RECORDS:
● ● ●
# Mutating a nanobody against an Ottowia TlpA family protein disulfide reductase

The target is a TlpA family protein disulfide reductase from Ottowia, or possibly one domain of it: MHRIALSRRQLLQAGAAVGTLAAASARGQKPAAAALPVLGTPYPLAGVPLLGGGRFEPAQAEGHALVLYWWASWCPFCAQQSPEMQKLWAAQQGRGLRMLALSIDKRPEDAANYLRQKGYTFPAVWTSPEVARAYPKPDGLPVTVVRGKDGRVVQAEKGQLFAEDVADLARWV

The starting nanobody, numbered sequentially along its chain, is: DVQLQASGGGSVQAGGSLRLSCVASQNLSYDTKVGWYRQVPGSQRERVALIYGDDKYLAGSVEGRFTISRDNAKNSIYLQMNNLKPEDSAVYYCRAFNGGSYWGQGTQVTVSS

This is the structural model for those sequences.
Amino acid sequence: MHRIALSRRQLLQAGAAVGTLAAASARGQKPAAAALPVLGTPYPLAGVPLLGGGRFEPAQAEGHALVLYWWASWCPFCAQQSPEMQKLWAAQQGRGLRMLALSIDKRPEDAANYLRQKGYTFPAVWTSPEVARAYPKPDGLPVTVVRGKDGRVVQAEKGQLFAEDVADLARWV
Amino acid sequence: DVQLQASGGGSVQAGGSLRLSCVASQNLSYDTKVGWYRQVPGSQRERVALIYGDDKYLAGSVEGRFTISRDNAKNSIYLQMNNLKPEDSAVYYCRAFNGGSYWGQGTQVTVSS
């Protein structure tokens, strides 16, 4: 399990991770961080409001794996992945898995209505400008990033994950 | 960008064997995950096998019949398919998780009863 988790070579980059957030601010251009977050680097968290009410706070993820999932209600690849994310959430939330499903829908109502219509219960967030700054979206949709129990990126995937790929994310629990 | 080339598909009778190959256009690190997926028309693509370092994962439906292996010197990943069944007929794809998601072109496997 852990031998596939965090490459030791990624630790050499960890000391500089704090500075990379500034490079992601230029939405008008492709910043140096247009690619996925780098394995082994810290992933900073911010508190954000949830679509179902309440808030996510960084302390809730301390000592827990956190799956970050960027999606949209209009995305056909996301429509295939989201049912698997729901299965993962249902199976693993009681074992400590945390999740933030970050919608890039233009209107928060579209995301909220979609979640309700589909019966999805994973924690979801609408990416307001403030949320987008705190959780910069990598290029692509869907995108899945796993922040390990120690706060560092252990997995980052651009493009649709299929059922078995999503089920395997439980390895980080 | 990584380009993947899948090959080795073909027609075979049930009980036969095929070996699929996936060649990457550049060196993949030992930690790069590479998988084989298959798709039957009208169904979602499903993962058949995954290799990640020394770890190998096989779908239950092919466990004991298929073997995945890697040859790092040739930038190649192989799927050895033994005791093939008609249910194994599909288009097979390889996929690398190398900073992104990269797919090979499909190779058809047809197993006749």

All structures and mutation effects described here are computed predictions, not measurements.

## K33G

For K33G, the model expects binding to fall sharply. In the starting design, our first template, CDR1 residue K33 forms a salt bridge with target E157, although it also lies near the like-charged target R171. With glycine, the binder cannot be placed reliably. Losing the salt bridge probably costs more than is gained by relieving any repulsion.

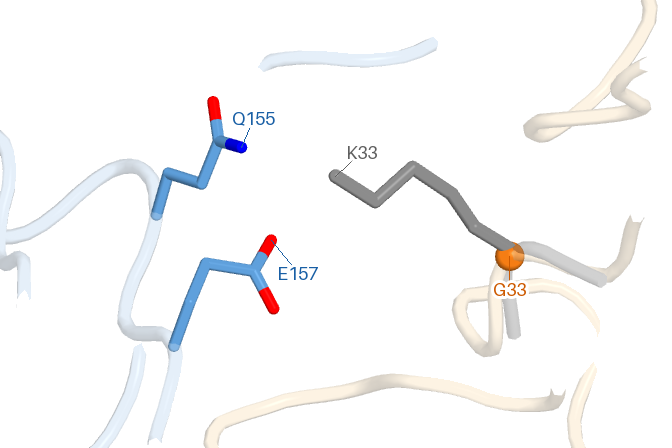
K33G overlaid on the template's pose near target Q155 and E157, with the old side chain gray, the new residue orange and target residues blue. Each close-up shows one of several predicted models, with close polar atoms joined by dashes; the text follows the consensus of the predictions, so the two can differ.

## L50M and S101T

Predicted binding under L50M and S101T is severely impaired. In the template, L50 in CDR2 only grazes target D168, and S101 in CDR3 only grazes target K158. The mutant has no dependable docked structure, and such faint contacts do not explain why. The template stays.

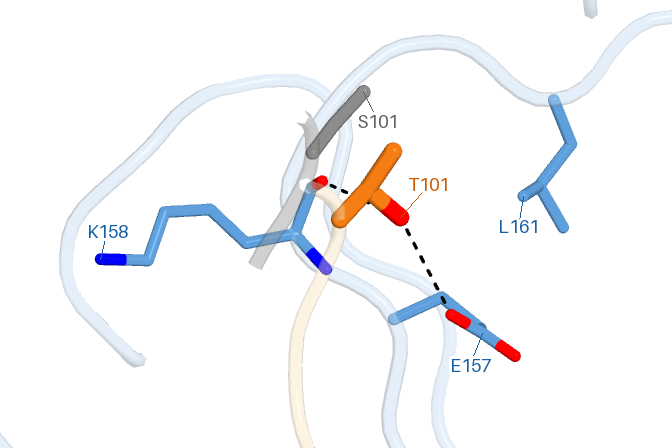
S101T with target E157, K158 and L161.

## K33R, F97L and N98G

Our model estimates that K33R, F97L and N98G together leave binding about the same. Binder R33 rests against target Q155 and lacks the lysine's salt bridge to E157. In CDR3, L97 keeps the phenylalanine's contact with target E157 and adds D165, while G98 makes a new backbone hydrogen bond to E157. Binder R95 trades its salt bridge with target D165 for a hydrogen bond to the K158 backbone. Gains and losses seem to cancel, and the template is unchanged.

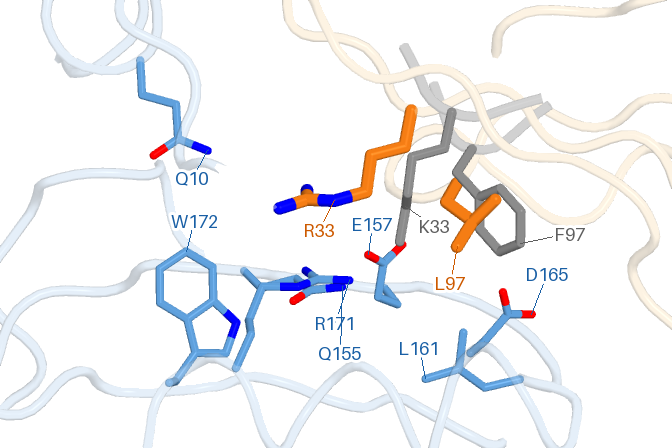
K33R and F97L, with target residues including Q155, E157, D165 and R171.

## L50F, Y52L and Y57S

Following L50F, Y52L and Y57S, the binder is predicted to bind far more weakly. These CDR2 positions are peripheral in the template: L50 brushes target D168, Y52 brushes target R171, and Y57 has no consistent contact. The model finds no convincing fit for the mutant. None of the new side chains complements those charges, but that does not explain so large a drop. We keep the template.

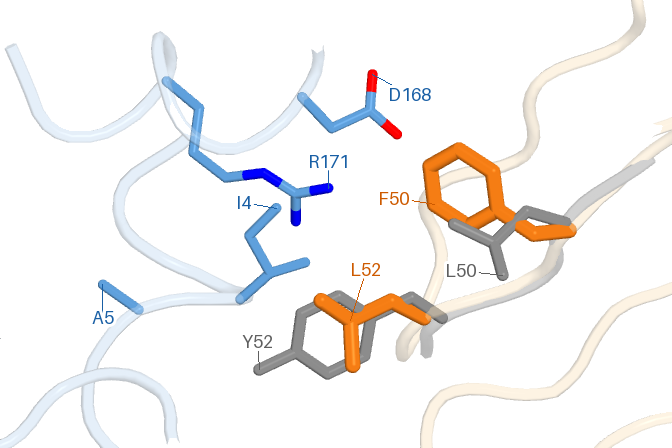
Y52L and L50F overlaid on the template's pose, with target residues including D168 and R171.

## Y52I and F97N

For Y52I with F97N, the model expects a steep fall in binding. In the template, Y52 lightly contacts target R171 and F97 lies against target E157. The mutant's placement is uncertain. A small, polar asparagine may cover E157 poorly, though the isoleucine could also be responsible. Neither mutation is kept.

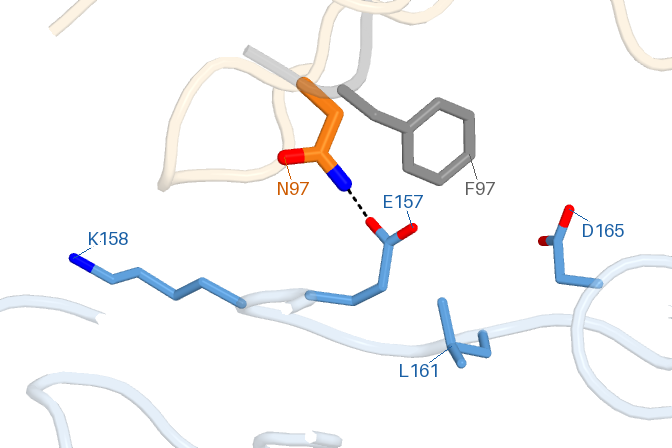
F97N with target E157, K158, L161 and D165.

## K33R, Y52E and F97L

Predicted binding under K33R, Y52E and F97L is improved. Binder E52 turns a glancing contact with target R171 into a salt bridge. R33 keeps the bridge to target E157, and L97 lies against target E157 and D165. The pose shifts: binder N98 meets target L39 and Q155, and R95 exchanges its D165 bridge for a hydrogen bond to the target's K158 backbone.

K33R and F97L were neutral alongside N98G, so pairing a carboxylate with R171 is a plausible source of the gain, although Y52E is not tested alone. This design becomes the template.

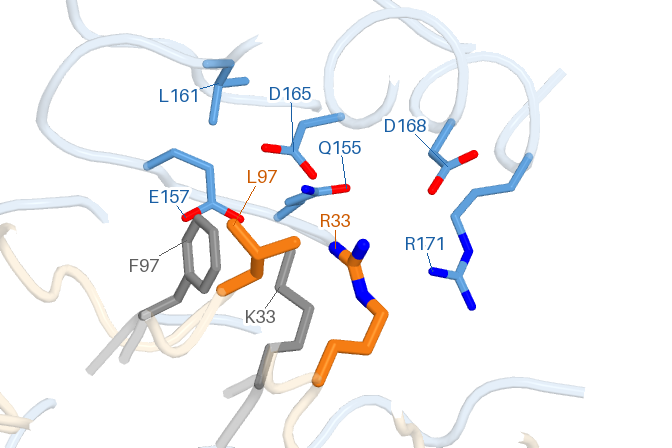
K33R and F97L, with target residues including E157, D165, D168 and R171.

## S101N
● ● ●
WORK INSTRUCTIONS: Set the records down again exactly as given, and leave the pictures out.

WRITTEN RESPONSE:
# Mutating a nanobody against an Ottowia TlpA family protein disulfide reductase

The target is a TlpA family protein disulfide reductase from Ottowia, or possibly one domain of it: MHRIALSRRQLLQAGAAVGTLAAASARGQKPAAAALPVLGTPYPLAGVPLLGGGRFEPAQAEGHALVLYWWASWCPFCAQQSPEMQKLWAAQQGRGLRMLALSIDKRPEDAANYLRQKGYTFPAVWTSPEVARAYPKPDGLPVTVVRGKDGRVVQAEKGQLFAEDVADLARWV

The starting nanobody, numbered sequentially along its chain, is: DVQLQASGGGSVQAGGSLRLSCVASQNLSYDTKVGWYRQVPGSQRERVALIYGDDKYLAGSVEGRFTISRDNAKNSIYLQMNNLKPEDSAVYYCRAFNGGSYWGQGTQVTVSS

This is the structural model for those sequences.
Amino acid sequence: MHRIALSRRQLLQAGAAVGTLAAASARGQKPAAAALPVLGTPYPLAGVPLLGGGRFEPAQAEGHALVLYWWASWCPFCAQQSPEMQKLWAAQQGRGLRMLALSIDKRPEDAANYLRQKGYTFPAVWTSPEVARAYPKPDGLPVTVVRGKDGRVVQAEKGQLFAEDVADLARWV
Amino acid sequence: DVQLQASGGGSVQAGGSLRLSCVASQNLSYDTKVGWYRQVPGSQRERVALIYGDDKYLAGSVEGRFTISRDNAKNSIYLQMNNLKPEDSAVYYCRAFNGGSYWGQGTQVTVSS
């Protein structure tokens, strides 16, 4: 399990991770961080409001794996992945898995209505400008990033994950 | 960008064997995950096998019949398919998780009863 988790070579980059957030601010251009977050680097968290009410706070993820999932209600690849994310959430939330499903829908109502219509219960967030700054979206949709129990990126995937790929994310629990 | 080339598909009778190959256009690190997926028309693509370092994962439906292996010197990943069944007929794809998601072109496997 852990031998596939965090490459030791990624630790050499960890000391500089704090500075990379500034490079992601230029939405008008492709910043140096247009690619996925780098394995082994810290992933900073911010508190954000949830679509179902309440808030996510960084302390809730301390000592827990956190799956970050960027999606949209209009995305056909996301429509295939989201049912698997729901299965993962249902199976693993009681074992400590945390999740933030970050919608890039233009209107928060579209995301909220979609979640309700589909019966999805994973924690979801609408990416307001403030949320987008705190959780910069990598290029692509869907995108899945796993922040390990120690706060560092252990997995980052651009493009649709299929059922078995999503089920395997439980390895980080 | 990584380009993947899948090959080795073909027609075979049930009980036969095929070996699929996936060649990457550049060196993949030992930690790069590479998988084989298959798709039957009208169904979602499903993962058949995954290799990640020394770890190998096989779908239950092919466990004991298929073997995945890697040859790092040739930038190649192989799927050895033994005791093939008609249910194994599909288009097979390889996929690398190398900073992104990269797919090979499909190779058809047809197993006749």

All structures and mutation effects described here are computed predictions, not measurements.

## K33G

For K33G, the model expects binding to fall sharply. In the starting design, our first template, CDR1 residue K33 forms a salt bridge with target E157, although it also lies near the like-charged target R171. With glycine, the binder cannot be placed reliably. Losing the salt bridge probably costs more than is gained by relieving any repulsion.

K33G overlaid on the template's pose near target Q155 and E157, with the old side chain gray, the new residue orange and target residues blue. Each close-up shows one of several predicted models, with close polar atoms joined by dashes; the text follows the consensus of the predictions, so the two can differ.

## L50M and S101T

Predicted binding under L50M and S101T is severely impaired. In the template, L50 in CDR2 only grazes target D168, and S101 in CDR3 only grazes target K158. The mutant has no dependable docked structure, and such faint contacts do not explain why. The template stays.

S101T with target E157, K158 and L161.

## K33R, F97L and N98G

Our model estimates that K33R, F97L and N98G together leave binding about the same. Binder R33 rests against target Q155 and lacks the lysine's salt bridge to E157. In CDR3, L97 keeps the phenylalanine's contact with target E157 and adds D165, while G98 makes a new backbone hydrogen bond to E157. Binder R95 trades its salt bridge with target D165 for a hydrogen bond to the K158 backbone. Gains and losses seem to cancel, and the template is unchanged.

K33R and F97L, with target residues including Q155, E157, D165 and R171.

## L50F, Y52L and Y57S

Following L50F, Y52L and Y57S, the binder is predicted to bind far more weakly. These CDR2 positions are peripheral in the template: L50 brushes target D168, Y52 brushes target R171, and Y57 has no consistent contact. The model finds no convincing fit for the mutant. None of the new side chains complements those charges, but that does not explain so large a drop. We keep the template.

Y52L and L50F overlaid on the template's pose, with target residues including D168 and R171.

## Y52I and F97N

For Y52I with F97N, the model expects a steep fall in binding. In the template, Y52 lightly contacts target R171 and F97 lies against target E157. The mutant's placement is uncertain. A small, polar asparagine may cover E157 poorly, though the isoleucine could also be responsible. Neither mutation is kept.

F97N with target E157, K158, L161 and D165.

## K33R, Y52E and F97L

Predicted binding under K33R, Y52E and F97L is improved. Binder E52 turns a glancing contact with target R171 into a salt bridge. R33 keeps the bridge to target E157, and L97 lies against target E157 and D165. The pose shifts: binder N98 meets target L39 and Q155, and R95 exchanges its D165 bridge for a hydrogen bond to the target's K158 backbone.

K33R and F97L were neutral alongside N98G, so pairing a carboxylate with R171 is a plausible source of the gain, although Y52E is not tested alone. This design becomes the template.

K33R and F97L, with target residues including E157, D165, D168 and R171.

## S101N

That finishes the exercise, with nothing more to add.